WHAT NEEDS TO BE DONE:
The answer must be an exact copy of the records, with every picture left out.

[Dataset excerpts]
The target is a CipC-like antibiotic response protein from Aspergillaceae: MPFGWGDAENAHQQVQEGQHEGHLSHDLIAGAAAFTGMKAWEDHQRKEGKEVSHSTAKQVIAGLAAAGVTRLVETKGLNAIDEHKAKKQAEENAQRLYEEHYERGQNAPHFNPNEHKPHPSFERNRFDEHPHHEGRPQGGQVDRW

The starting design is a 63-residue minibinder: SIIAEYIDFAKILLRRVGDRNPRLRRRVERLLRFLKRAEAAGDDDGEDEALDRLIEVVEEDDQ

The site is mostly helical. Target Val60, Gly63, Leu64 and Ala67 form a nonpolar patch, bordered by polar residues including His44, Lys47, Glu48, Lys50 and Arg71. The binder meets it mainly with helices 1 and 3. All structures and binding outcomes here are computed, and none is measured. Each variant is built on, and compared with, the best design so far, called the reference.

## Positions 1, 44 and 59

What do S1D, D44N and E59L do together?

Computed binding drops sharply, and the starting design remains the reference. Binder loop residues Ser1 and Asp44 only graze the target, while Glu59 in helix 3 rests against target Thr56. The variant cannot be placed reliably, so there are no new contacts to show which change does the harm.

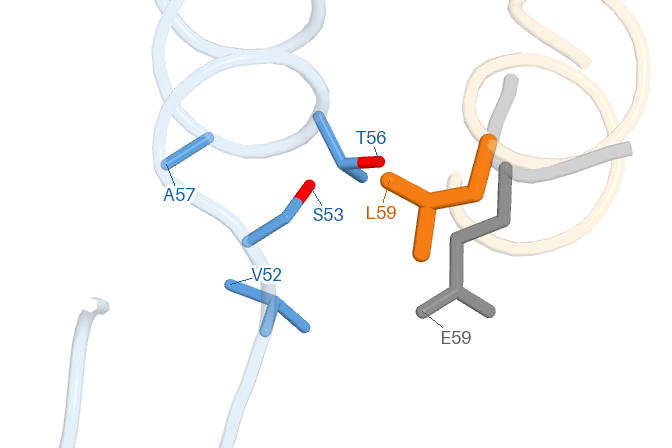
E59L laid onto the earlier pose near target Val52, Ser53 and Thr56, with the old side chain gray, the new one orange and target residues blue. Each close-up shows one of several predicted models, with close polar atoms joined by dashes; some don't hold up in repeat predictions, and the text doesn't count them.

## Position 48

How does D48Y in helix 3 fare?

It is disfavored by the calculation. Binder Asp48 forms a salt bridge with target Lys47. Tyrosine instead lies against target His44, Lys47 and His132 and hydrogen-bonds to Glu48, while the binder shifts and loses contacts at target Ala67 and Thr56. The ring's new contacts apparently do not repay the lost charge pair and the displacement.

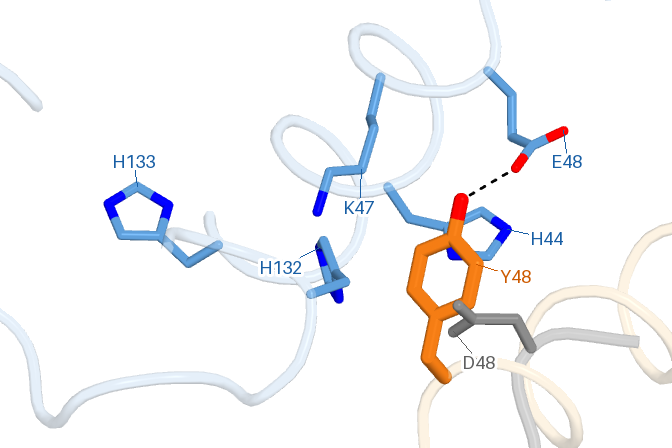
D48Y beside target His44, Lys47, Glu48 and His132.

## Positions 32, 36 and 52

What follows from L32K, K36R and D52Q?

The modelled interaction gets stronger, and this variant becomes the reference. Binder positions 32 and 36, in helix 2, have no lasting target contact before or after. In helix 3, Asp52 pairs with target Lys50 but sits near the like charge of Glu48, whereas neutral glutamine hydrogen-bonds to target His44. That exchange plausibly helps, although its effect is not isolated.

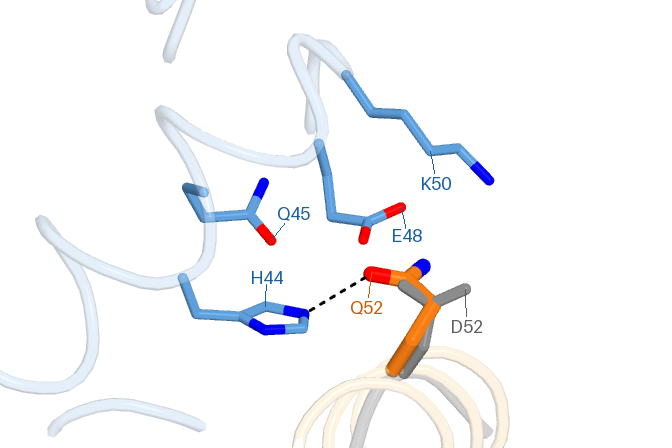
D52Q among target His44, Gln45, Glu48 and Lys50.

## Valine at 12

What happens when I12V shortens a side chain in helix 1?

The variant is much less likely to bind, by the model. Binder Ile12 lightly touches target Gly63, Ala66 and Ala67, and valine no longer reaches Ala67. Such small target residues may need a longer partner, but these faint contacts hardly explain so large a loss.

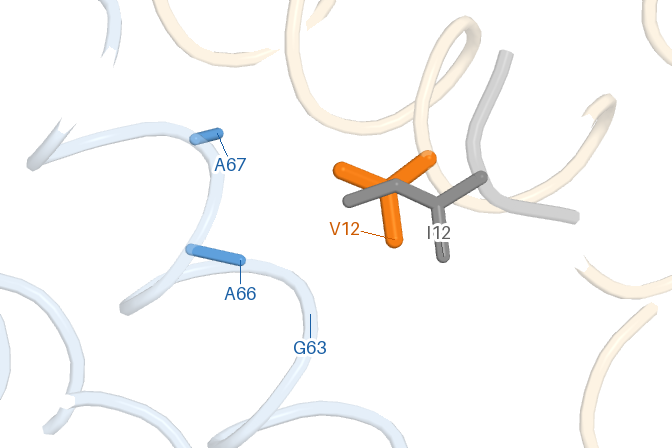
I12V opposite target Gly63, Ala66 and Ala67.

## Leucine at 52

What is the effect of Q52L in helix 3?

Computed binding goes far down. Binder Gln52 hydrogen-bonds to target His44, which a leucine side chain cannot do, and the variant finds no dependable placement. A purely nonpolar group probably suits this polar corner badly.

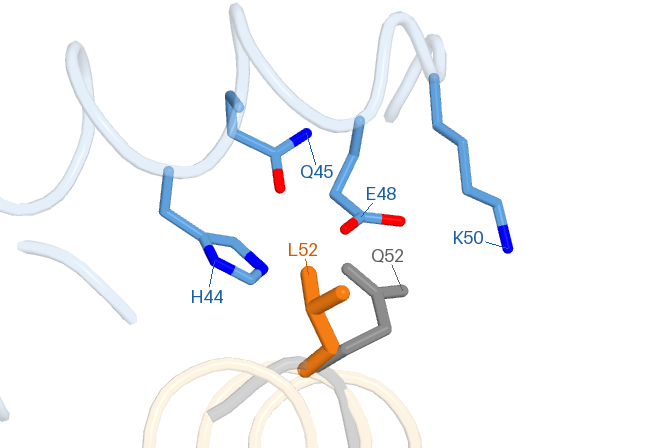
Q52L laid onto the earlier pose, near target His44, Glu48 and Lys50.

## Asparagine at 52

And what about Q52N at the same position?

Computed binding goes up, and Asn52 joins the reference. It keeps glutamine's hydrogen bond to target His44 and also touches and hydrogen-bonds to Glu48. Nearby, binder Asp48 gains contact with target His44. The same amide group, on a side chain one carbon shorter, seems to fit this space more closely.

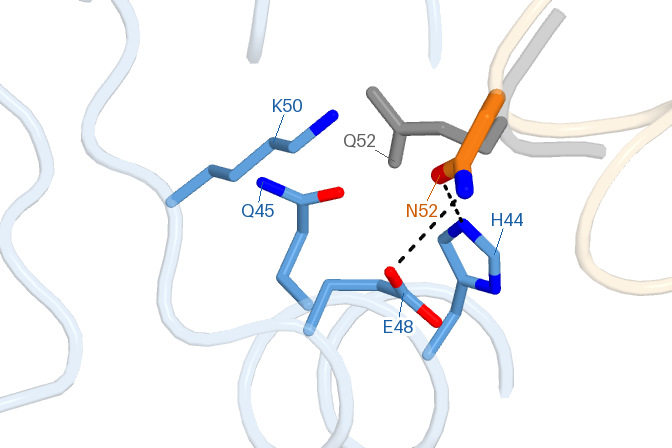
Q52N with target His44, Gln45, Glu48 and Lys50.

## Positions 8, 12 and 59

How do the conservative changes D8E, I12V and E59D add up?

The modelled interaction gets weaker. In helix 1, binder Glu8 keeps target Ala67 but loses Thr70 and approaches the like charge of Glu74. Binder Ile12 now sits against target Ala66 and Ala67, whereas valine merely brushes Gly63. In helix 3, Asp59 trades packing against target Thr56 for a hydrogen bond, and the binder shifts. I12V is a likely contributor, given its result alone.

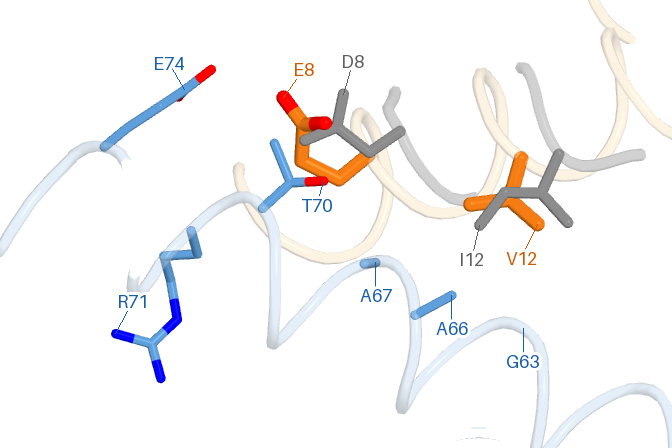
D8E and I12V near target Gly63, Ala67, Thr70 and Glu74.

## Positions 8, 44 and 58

WRITTEN SOLUTION:
The target is a CipC-like antibiotic response protein from Aspergillaceae: MPFGWGDAENAHQQVQEGQHEGHLSHDLIAGAAAFTGMKAWEDHQRKEGKEVSHSTAKQVIAGLAAAGVTRLVETKGLNAIDEHKAKKQAEENAQRLYEEHYERGQNAPHFNPNEHKPHPSFERNRFDEHPHHEGRPQGGQVDRW

The starting design is a 63-residue minibinder: SIIAEYIDFAKILLRRVGDRNPRLRRRVERLLRFLKRAEAAGDDDGEDEALDRLIEVVEEDDQ

The site is mostly helical. Target Val60, Gly63, Leu64 and Ala67 form a nonpolar patch, bordered by polar residues including His44, Lys47, Glu48, Lys50 and Arg71. The binder meets it mainly with helices 1 and 3. All structures and binding outcomes here are computed, and none is measured. Each variant is built on, and compared with, the best design so far, called the reference.

## Positions 1, 44 and 59

What do S1D, D44N and E59L do together?

Computed binding drops sharply, and the starting design remains the reference. Binder loop residues Ser1 and Asp44 only graze the target, while Glu59 in helix 3 rests against target Thr56. The variant cannot be placed reliably, so there are no new contacts to show which change does the harm.

E59L laid onto the earlier pose near target Val52, Ser53 and Thr56, with the old side chain gray, the new one orange and target residues blue. Each close-up shows one of several predicted models, with close polar atoms joined by dashes; some don't hold up in repeat predictions, and the text doesn't count them.

## Position 48

How does D48Y in helix 3 fare?

It is disfavored by the calculation. Binder Asp48 forms a salt bridge with target Lys47. Tyrosine instead lies against target His44, Lys47 and His132 and hydrogen-bonds to Glu48, while the binder shifts and loses contacts at target Ala67 and Thr56. The ring's new contacts apparently do not repay the lost charge pair and the displacement.

D48Y beside target His44, Lys47, Glu48 and His132.

## Positions 32, 36 and 52

What follows from L32K, K36R and D52Q?

The modelled interaction gets stronger, and this variant becomes the reference. Binder positions 32 and 36, in helix 2, have no lasting target contact before or after. In helix 3, Asp52 pairs with target Lys50 but sits near the like charge of Glu48, whereas neutral glutamine hydrogen-bonds to target His44. That exchange plausibly helps, although its effect is not isolated.

D52Q among target His44, Gln45, Glu48 and Lys50.

## Valine at 12

What happens when I12V shortens a side chain in helix 1?

The variant is much less likely to bind, by the model. Binder Ile12 lightly touches target Gly63, Ala66 and Ala67, and valine no longer reaches Ala67. Such small target residues may need a longer partner, but these faint contacts hardly explain so large a loss.

I12V opposite target Gly63, Ala66 and Ala67.

## Leucine at 52

What is the effect of Q52L in helix 3?

Computed binding goes far down. Binder Gln52 hydrogen-bonds to target His44, which a leucine side chain cannot do, and the variant finds no dependable placement. A purely nonpolar group probably suits this polar corner badly.

Q52L laid onto the earlier pose, near target His44, Glu48 and Lys50.

## Asparagine at 52

And what about Q52N at the same position?

Computed binding goes up, and Asn52 joins the reference. It keeps glutamine's hydrogen bond to target His44 and also touches and hydrogen-bonds to Glu48. Nearby, binder Asp48 gains contact with target His44. The same amide group, on a side chain one carbon shorter, seems to fit this space more closely.

Q52N with target His44, Gln45, Glu48 and Lys50.

## Positions 8, 12 and 59

How do the conservative changes D8E, I12V and E59D add up?

The modelled interaction gets weaker. In helix 1, binder Glu8 keeps target Ala67 but loses Thr70 and approaches the like charge of Glu74. Binder Ile12 now sits against target Ala66 and Ala67, whereas valine merely brushes Gly63. In helix 3, Asp59 trades packing against target Thr56 for a hydrogen bond, and the binder shifts. I12V is a likely contributor, given its result alone.

D8E and I12V near target Gly63, Ala67, Thr70 and Glu74.

## Positions 8, 44 and 58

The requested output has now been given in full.